TASK PROMPT >> Write all entries out exactly, images excluded.

DATASET EXCERPTS >>
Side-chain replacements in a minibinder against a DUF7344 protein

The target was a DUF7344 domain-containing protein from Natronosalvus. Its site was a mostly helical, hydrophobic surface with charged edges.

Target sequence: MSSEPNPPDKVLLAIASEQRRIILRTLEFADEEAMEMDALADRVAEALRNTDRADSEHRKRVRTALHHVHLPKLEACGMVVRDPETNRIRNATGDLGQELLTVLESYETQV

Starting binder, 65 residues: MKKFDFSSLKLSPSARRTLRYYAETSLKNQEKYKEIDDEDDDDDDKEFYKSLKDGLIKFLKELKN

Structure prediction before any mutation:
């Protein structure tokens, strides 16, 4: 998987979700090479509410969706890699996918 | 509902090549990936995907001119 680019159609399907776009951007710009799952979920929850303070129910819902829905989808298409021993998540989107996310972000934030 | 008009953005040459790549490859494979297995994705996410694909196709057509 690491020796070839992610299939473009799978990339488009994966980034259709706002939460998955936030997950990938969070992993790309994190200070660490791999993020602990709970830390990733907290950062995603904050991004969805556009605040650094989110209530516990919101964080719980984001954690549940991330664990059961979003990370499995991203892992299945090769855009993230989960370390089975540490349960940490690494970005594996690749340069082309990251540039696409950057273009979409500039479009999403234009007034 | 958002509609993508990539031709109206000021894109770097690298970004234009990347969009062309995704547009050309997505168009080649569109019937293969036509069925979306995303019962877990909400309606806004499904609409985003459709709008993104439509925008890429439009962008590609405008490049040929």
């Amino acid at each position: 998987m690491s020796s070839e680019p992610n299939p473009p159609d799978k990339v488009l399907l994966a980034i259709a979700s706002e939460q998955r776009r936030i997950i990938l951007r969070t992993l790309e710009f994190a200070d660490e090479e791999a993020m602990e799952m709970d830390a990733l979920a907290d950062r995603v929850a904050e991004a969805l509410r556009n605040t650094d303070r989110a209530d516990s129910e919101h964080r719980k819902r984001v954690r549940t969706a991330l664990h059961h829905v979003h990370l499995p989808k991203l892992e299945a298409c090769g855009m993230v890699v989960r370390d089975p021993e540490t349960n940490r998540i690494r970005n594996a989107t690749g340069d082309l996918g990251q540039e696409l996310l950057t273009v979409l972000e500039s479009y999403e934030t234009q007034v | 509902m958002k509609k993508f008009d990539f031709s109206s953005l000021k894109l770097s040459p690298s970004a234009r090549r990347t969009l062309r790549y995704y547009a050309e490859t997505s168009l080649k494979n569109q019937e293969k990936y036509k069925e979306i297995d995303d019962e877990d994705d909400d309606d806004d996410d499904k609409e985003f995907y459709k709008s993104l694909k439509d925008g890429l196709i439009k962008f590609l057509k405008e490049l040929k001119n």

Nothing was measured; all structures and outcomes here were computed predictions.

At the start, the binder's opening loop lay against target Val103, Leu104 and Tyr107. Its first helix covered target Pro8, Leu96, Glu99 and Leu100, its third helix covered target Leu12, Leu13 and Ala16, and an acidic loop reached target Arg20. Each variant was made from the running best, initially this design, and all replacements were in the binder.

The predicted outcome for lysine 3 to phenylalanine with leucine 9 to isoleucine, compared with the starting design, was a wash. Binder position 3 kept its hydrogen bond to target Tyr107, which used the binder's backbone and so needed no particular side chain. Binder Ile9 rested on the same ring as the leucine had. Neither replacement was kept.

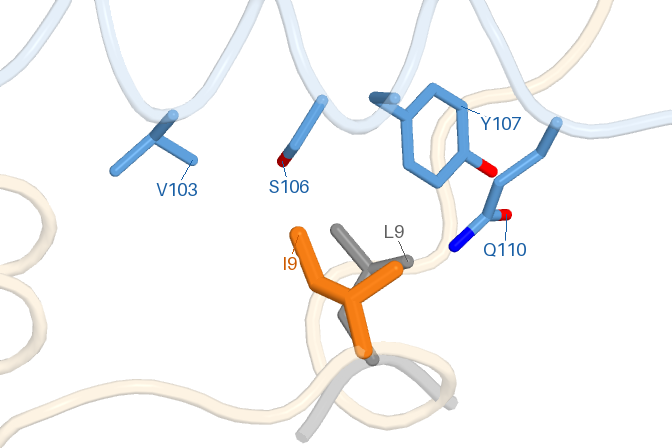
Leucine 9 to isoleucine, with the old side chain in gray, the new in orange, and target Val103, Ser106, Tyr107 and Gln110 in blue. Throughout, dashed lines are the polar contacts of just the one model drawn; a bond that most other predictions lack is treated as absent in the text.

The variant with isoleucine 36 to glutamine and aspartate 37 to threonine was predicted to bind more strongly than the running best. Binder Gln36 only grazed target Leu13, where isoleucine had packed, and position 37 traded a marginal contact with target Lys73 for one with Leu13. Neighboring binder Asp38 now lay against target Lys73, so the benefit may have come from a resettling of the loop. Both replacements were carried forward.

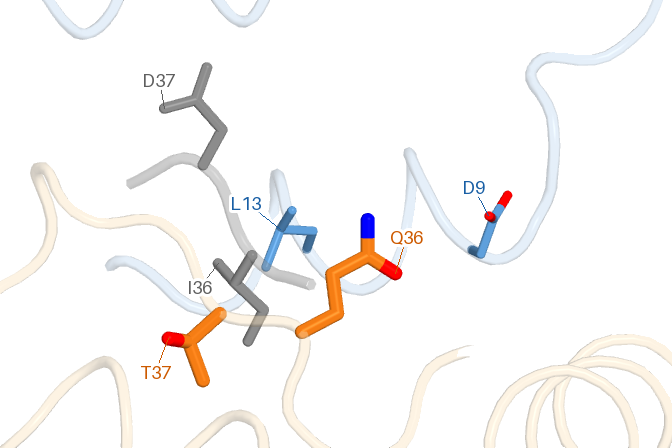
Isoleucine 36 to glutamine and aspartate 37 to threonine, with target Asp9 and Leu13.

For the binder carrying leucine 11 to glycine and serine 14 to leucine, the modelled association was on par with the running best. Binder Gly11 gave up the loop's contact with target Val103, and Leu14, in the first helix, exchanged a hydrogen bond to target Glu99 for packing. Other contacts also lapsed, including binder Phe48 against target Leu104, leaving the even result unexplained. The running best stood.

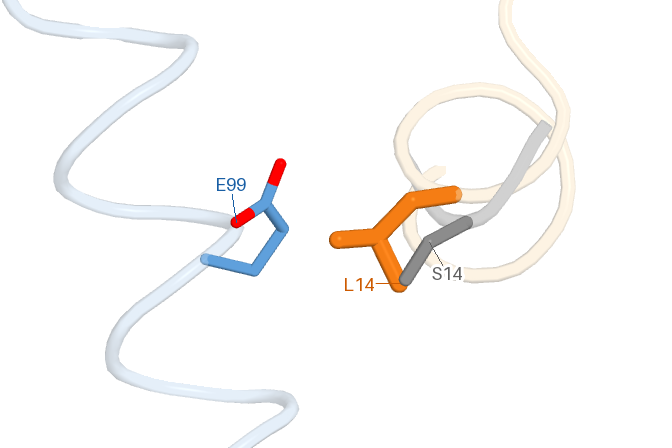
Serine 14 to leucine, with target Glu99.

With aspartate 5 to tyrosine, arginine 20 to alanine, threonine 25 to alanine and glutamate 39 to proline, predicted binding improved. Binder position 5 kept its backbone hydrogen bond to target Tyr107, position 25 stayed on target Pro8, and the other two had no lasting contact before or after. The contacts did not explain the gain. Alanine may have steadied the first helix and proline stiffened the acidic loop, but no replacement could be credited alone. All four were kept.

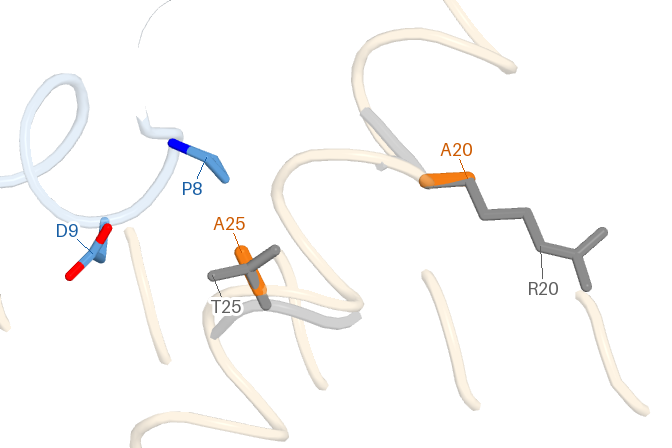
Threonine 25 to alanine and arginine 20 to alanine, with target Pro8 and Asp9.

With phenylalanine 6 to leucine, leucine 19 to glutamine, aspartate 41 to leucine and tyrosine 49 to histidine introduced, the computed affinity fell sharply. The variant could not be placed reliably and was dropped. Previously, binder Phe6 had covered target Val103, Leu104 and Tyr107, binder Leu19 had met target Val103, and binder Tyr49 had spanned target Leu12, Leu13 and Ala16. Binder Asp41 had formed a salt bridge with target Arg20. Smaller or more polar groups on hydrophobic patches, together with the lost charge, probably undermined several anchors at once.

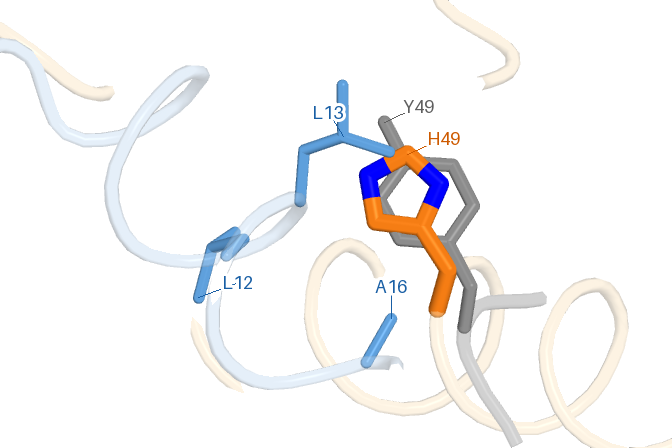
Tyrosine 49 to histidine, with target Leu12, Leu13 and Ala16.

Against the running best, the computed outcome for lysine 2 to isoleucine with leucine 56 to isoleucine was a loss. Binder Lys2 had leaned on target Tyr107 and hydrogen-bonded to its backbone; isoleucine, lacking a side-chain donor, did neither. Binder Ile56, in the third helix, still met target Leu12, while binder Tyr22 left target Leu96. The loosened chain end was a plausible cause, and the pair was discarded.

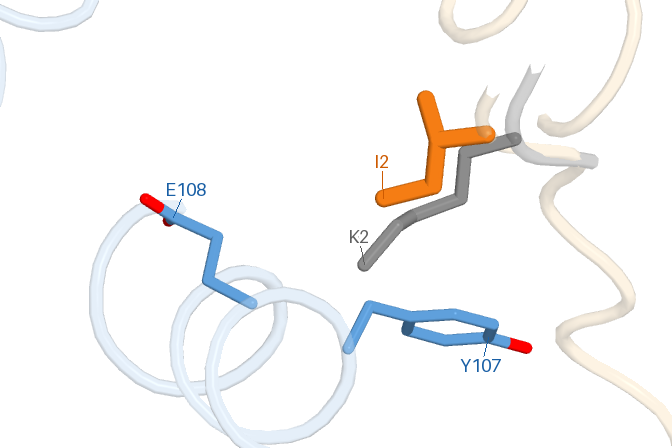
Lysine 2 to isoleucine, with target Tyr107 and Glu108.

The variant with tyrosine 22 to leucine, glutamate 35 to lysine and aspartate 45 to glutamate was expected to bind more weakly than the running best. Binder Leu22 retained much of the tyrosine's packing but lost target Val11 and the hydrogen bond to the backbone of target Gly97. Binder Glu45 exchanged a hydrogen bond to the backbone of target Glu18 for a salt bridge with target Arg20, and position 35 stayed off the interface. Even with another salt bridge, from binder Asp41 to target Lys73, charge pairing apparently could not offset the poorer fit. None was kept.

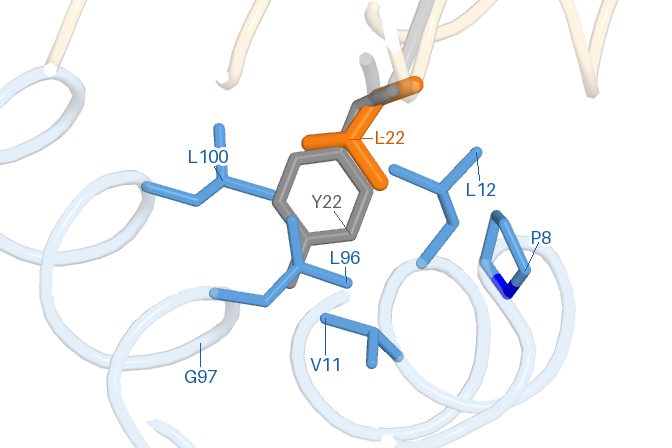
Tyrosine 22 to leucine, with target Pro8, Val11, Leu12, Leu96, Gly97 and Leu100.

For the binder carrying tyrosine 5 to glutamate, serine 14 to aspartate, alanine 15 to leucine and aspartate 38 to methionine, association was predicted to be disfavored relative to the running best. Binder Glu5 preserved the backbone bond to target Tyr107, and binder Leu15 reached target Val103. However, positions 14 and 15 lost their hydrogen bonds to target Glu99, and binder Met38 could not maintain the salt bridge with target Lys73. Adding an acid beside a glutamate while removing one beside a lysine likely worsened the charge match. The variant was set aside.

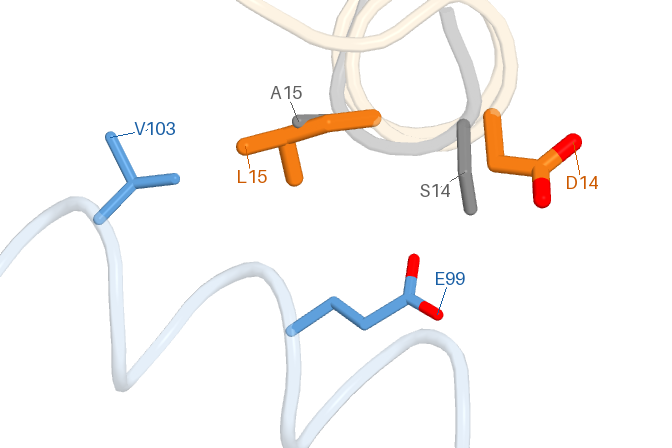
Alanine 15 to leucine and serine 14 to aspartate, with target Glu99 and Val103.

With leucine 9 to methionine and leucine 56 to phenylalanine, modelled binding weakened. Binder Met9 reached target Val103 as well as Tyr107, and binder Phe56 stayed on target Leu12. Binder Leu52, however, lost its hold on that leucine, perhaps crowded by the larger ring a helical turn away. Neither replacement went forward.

ANSWER TO THIS TASK >>
Side-chain replacements in a minibinder against a DUF7344 protein

The target was a DUF7344 domain-containing protein from Natronosalvus. Its site was a mostly helical, hydrophobic surface with charged edges.

Target sequence: MSSEPNPPDKVLLAIASEQRRIILRTLEFADEEAMEMDALADRVAEALRNTDRADSEHRKRVRTALHHVHLPKLEACGMVVRDPETNRIRNATGDLGQELLTVLESYETQV

Starting binder, 65 residues: MKKFDFSSLKLSPSARRTLRYYAETSLKNQEKYKEIDDEDDDDDDKEFYKSLKDGLIKFLKELKN

Structure prediction before any mutation:
């Protein structure tokens, strides 16, 4: 998987979700090479509410969706890699996918 | 509902090549990936995907001119 680019159609399907776009951007710009799952979920929850303070129910819902829905989808298409021993998540989107996310972000934030 | 008009953005040459790549490859494979297995994705996410694909196709057509 690491020796070839992610299939473009799978990339488009994966980034259709706002939460998955936030997950990938969070992993790309994190200070660490791999993020602990709970830390990733907290950062995603904050991004969805556009605040650094989110209530516990919101964080719980984001954690549940991330664990059961979003990370499995991203892992299945090769855009993230989960370390089975540490349960940490690494970005594996690749340069082309990251540039696409950057273009979409500039479009999403234009007034 | 958002509609993508990539031709109206000021894109770097690298970004234009990347969009062309995704547009050309997505168009080649569109019937293969036509069925979306995303019962877990909400309606806004499904609409985003459709709008993104439509925008890429439009962008590609405008490049040929």
């Amino acid at each position: 998987m690491s020796s070839e680019p992610n299939p473009p159609d799978k990339v488009l399907l994966a980034i259709a979700s706002e939460q998955r776009r936030i997950i990938l951007r969070t992993l790309e710009f994190a200070d660490e090479e791999a993020m602990e799952m709970d830390a990733l979920a907290d950062r995603v929850a904050e991004a969805l509410r556009n605040t650094d303070r989110a209530d516990s129910e919101h964080r719980k819902r984001v954690r549940t969706a991330l664990h059961h829905v979003h990370l499995p989808k991203l892992e299945a298409c090769g855009m993230v890699v989960r370390d089975p021993e540490t349960n940490r998540i690494r970005n594996a989107t690749g340069d082309l996918g990251q540039e696409l996310l950057t273009v979409l972000e500039s479009y999403e934030t234009q007034v | 509902m958002k509609k993508f008009d990539f031709s109206s953005l000021k894109l770097s040459p690298s970004a234009r090549r990347t969009l062309r790549y995704y547009a050309e490859t997505s168009l080649k494979n569109q019937e293969k990936y036509k069925e979306i297995d995303d019962e877990d994705d909400d309606d806004d996410d499904k609409e985003f995907y459709k709008s993104l694909k439509d925008g890429l196709i439009k962008f590609l057509k405008e490049l040929k001119n």

Nothing was measured; all structures and outcomes here were computed predictions.

At the start, the binder's opening loop lay against target Val103, Leu104 and Tyr107. Its first helix covered target Pro8, Leu96, Glu99 and Leu100, its third helix covered target Leu12, Leu13 and Ala16, and an acidic loop reached target Arg20. Each variant was made from the running best, initially this design, and all replacements were in the binder.

The predicted outcome for lysine 3 to phenylalanine with leucine 9 to isoleucine, compared with the starting design, was a wash. Binder position 3 kept its hydrogen bond to target Tyr107, which used the binder's backbone and so needed no particular side chain. Binder Ile9 rested on the same ring as the leucine had. Neither replacement was kept.

Leucine 9 to isoleucine, with the old side chain in gray, the new in orange, and target Val103, Ser106, Tyr107 and Gln110 in blue. Throughout, dashed lines are the polar contacts of just the one model drawn; a bond that most other predictions lack is treated as absent in the text.

The variant with isoleucine 36 to glutamine and aspartate 37 to threonine was predicted to bind more strongly than the running best. Binder Gln36 only grazed target Leu13, where isoleucine had packed, and position 37 traded a marginal contact with target Lys73 for one with Leu13. Neighboring binder Asp38 now lay against target Lys73, so the benefit may have come from a resettling of the loop. Both replacements were carried forward.

Isoleucine 36 to glutamine and aspartate 37 to threonine, with target Asp9 and Leu13.

For the binder carrying leucine 11 to glycine and serine 14 to leucine, the modelled association was on par with the running best. Binder Gly11 gave up the loop's contact with target Val103, and Leu14, in the first helix, exchanged a hydrogen bond to target Glu99 for packing. Other contacts also lapsed, including binder Phe48 against target Leu104, leaving the even result unexplained. The running best stood.

Serine 14 to leucine, with target Glu99.

With aspartate 5 to tyrosine, arginine 20 to alanine, threonine 25 to alanine and glutamate 39 to proline, predicted binding improved. Binder position 5 kept its backbone hydrogen bond to target Tyr107, position 25 stayed on target Pro8, and the other two had no lasting contact before or after. The contacts did not explain the gain. Alanine may have steadied the first helix and proline stiffened the acidic loop, but no replacement could be credited alone. All four were kept.

Threonine 25 to alanine and arginine 20 to alanine, with target Pro8 and Asp9.

With phenylalanine 6 to leucine, leucine 19 to glutamine, aspartate 41 to leucine and tyrosine 49 to histidine introduced, the computed affinity fell sharply. The variant could not be placed reliably and was dropped. Previously, binder Phe6 had covered target Val103, Leu104 and Tyr107, binder Leu19 had met target Val103, and binder Tyr49 had spanned target Leu12, Leu13 and Ala16. Binder Asp41 had formed a salt bridge with target Arg20. Smaller or more polar groups on hydrophobic patches, together with the lost charge, probably undermined several anchors at once.

Tyrosine 49 to histidine, with target Leu12, Leu13 and Ala16.

Against the running best, the computed outcome for lysine 2 to isoleucine with leucine 56 to isoleucine was a loss. Binder Lys2 had leaned on target Tyr107 and hydrogen-bonded to its backbone; isoleucine, lacking a side-chain donor, did neither. Binder Ile56, in the third helix, still met target Leu12, while binder Tyr22 left target Leu96. The loosened chain end was a plausible cause, and the pair was discarded.

Lysine 2 to isoleucine, with target Tyr107 and Glu108.

The variant with tyrosine 22 to leucine, glutamate 35 to lysine and aspartate 45 to glutamate was expected to bind more weakly than the running best. Binder Leu22 retained much of the tyrosine's packing but lost target Val11 and the hydrogen bond to the backbone of target Gly97. Binder Glu45 exchanged a hydrogen bond to the backbone of target Glu18 for a salt bridge with target Arg20, and position 35 stayed off the interface. Even with another salt bridge, from binder Asp41 to target Lys73, charge pairing apparently could not offset the poorer fit. None was kept.

Tyrosine 22 to leucine, with target Pro8, Val11, Leu12, Leu96, Gly97 and Leu100.

For the binder carrying tyrosine 5 to glutamate, serine 14 to aspartate, alanine 15 to leucine and aspartate 38 to methionine, association was predicted to be disfavored relative to the running best. Binder Glu5 preserved the backbone bond to target Tyr107, and binder Leu15 reached target Val103. However, positions 14 and 15 lost their hydrogen bonds to target Glu99, and binder Met38 could not maintain the salt bridge with target Lys73. Adding an acid beside a glutamate while removing one beside a lysine likely worsened the charge match. The variant was set aside.

Alanine 15 to leucine and serine 14 to aspartate, with target Glu99 and Val103.

With leucine 9 to methionine and leucine 56 to phenylalanine, modelled binding weakened. Binder Met9 reached target Val103 as well as Tyr107, and binder Phe56 stayed on target Leu12. Binder Leu52, however, lost its hold on that leucine, perhaps crowded by the larger ring a helical turn away. Neither replacement went forward.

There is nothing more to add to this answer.